DATA SECTION:
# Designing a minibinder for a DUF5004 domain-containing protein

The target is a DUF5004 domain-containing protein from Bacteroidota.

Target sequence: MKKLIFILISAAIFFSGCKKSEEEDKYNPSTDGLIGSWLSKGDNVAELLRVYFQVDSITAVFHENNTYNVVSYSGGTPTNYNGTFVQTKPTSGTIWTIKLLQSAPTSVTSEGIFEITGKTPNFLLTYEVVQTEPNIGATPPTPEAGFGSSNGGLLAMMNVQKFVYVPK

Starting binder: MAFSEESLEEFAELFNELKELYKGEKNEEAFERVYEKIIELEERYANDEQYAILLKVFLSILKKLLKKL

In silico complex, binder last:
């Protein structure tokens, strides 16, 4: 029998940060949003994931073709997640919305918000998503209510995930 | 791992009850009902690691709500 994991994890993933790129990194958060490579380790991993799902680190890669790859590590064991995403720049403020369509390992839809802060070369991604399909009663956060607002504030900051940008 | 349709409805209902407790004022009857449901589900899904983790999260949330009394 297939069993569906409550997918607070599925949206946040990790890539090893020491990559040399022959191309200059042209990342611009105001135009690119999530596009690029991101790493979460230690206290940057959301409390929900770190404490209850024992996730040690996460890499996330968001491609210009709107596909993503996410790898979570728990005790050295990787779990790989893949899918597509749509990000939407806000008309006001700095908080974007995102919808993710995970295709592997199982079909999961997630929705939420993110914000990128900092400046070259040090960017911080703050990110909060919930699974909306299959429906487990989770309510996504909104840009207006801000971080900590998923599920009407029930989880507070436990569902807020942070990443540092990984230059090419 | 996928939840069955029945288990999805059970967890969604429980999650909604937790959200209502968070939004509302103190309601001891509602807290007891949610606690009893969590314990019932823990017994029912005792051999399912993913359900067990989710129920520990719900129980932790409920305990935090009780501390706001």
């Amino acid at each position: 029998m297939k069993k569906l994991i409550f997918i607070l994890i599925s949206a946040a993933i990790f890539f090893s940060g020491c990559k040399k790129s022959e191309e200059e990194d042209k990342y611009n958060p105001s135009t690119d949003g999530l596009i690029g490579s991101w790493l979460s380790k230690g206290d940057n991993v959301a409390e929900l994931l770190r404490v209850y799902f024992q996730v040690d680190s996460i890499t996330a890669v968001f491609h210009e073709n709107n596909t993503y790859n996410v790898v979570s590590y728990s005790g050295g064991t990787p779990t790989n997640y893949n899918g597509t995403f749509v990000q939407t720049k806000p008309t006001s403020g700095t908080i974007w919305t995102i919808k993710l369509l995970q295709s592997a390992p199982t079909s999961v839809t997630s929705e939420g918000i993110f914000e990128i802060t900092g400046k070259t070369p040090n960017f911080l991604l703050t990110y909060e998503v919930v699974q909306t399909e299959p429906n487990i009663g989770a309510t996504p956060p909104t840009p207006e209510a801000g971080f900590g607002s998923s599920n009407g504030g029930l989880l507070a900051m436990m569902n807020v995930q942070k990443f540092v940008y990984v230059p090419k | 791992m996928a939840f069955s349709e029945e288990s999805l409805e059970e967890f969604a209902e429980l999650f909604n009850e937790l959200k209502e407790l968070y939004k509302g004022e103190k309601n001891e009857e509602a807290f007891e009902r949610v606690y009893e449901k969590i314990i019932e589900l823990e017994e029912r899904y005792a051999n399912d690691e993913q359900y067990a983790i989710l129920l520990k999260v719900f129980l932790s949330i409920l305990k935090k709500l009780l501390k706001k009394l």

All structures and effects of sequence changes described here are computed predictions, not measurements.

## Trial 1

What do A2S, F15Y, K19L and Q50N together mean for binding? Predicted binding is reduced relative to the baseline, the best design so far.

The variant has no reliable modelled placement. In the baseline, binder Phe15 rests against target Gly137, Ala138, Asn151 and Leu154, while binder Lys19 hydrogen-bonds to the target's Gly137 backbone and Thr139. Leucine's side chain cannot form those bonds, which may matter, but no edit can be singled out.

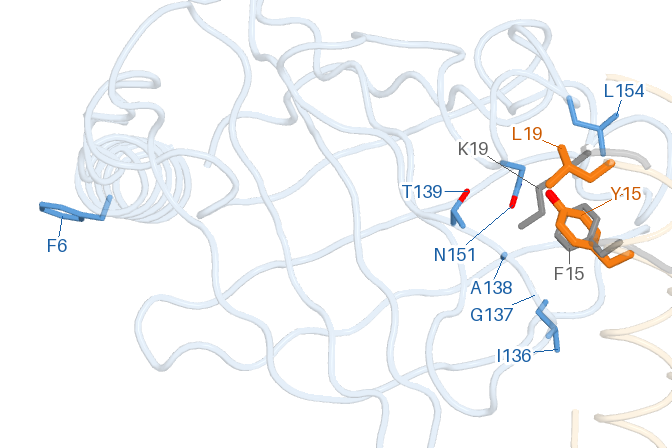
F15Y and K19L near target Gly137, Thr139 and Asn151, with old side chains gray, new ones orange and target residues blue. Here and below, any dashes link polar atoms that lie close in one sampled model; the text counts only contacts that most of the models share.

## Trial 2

TASK TO CARRY OUT:
Without including any picture, restate every entry above exactly.

SOLUTION:
# Designing a minibinder for a DUF5004 domain-containing protein

The target is a DUF5004 domain-containing protein from Bacteroidota.

Target sequence: MKKLIFILISAAIFFSGCKKSEEEDKYNPSTDGLIGSWLSKGDNVAELLRVYFQVDSITAVFHENNTYNVVSYSGGTPTNYNGTFVQTKPTSGTIWTIKLLQSAPTSVTSEGIFEITGKTPNFLLTYEVVQTEPNIGATPPTPEAGFGSSNGGLLAMMNVQKFVYVPK

Starting binder: MAFSEESLEEFAELFNELKELYKGEKNEEAFERVYEKIIELEERYANDEQYAILLKVFLSILKKLLKKL

In silico complex, binder last:
């Protein structure tokens, strides 16, 4: 029998940060949003994931073709997640919305918000998503209510995930 | 791992009850009902690691709500 994991994890993933790129990194958060490579380790991993799902680190890669790859590590064991995403720049403020369509390992839809802060070369991604399909009663956060607002504030900051940008 | 349709409805209902407790004022009857449901589900899904983790999260949330009394 297939069993569906409550997918607070599925949206946040990790890539090893020491990559040399022959191309200059042209990342611009105001135009690119999530596009690029991101790493979460230690206290940057959301409390929900770190404490209850024992996730040690996460890499996330968001491609210009709107596909993503996410790898979570728990005790050295990787779990790989893949899918597509749509990000939407806000008309006001700095908080974007995102919808993710995970295709592997199982079909999961997630929705939420993110914000990128900092400046070259040090960017911080703050990110909060919930699974909306299959429906487990989770309510996504909104840009207006801000971080900590998923599920009407029930989880507070436990569902807020942070990443540092990984230059090419 | 996928939840069955029945288990999805059970967890969604429980999650909604937790959200209502968070939004509302103190309601001891509602807290007891949610606690009893969590314990019932823990017994029912005792051999399912993913359900067990989710129920520990719900129980932790409920305990935090009780501390706001």
């Amino acid at each position: 029998m297939k069993k569906l994991i409550f997918i607070l994890i599925s949206a946040a993933i990790f890539f090893s940060g020491c990559k040399k790129s022959e191309e200059e990194d042209k990342y611009n958060p105001s135009t690119d949003g999530l596009i690029g490579s991101w790493l979460s380790k230690g206290d940057n991993v959301a409390e929900l994931l770190r404490v209850y799902f024992q996730v040690d680190s996460i890499t996330a890669v968001f491609h210009e073709n709107n596909t993503y790859n996410v790898v979570s590590y728990s005790g050295g064991t990787p779990t790989n997640y893949n899918g597509t995403f749509v990000q939407t720049k806000p008309t006001s403020g700095t908080i974007w919305t995102i919808k993710l369509l995970q295709s592997a390992p199982t079909s999961v839809t997630s929705e939420g918000i993110f914000e990128i802060t900092g400046k070259t070369p040090n960017f911080l991604l703050t990110y909060e998503v919930v699974q909306t399909e299959p429906n487990i009663g989770a309510t996504p956060p909104t840009p207006e209510a801000g971080f900590g607002s998923s599920n009407g504030g029930l989880l507070a900051m436990m569902n807020v995930q942070k990443f540092v940008y990984v230059p090419k | 791992m996928a939840f069955s349709e029945e288990s999805l409805e059970e967890f969604a209902e429980l999650f909604n009850e937790l959200k209502e407790l968070y939004k509302g004022e103190k309601n001891e009857e509602a807290f007891e009902r949610v606690y009893e449901k969590i314990i019932e589900l823990e017994e029912r899904y005792a051999n399912d690691e993913q359900y067990a983790i989710l129920l520990k999260v719900f129980l932790s949330i409920l305990k935090k709500l009780l501390k706001k009394l």

All structures and effects of sequence changes described here are computed predictions, not measurements.

## Trial 1

What do A2S, F15Y, K19L and Q50N together mean for binding? Predicted binding is reduced relative to the baseline, the best design so far.

The variant has no reliable modelled placement. In the baseline, binder Phe15 rests against target Gly137, Ala138, Asn151 and Leu154, while binder Lys19 hydrogen-bonds to the target's Gly137 backbone and Thr139. Leucine's side chain cannot form those bonds, which may matter, but no edit can be singled out.

F15Y and K19L near target Gly137, Thr139 and Asn151, with old side chains gray, new ones orange and target residues blue. Here and below, any dashes link polar atoms that lie close in one sampled model; the text counts only contacts that most of the models share.

## Trial 2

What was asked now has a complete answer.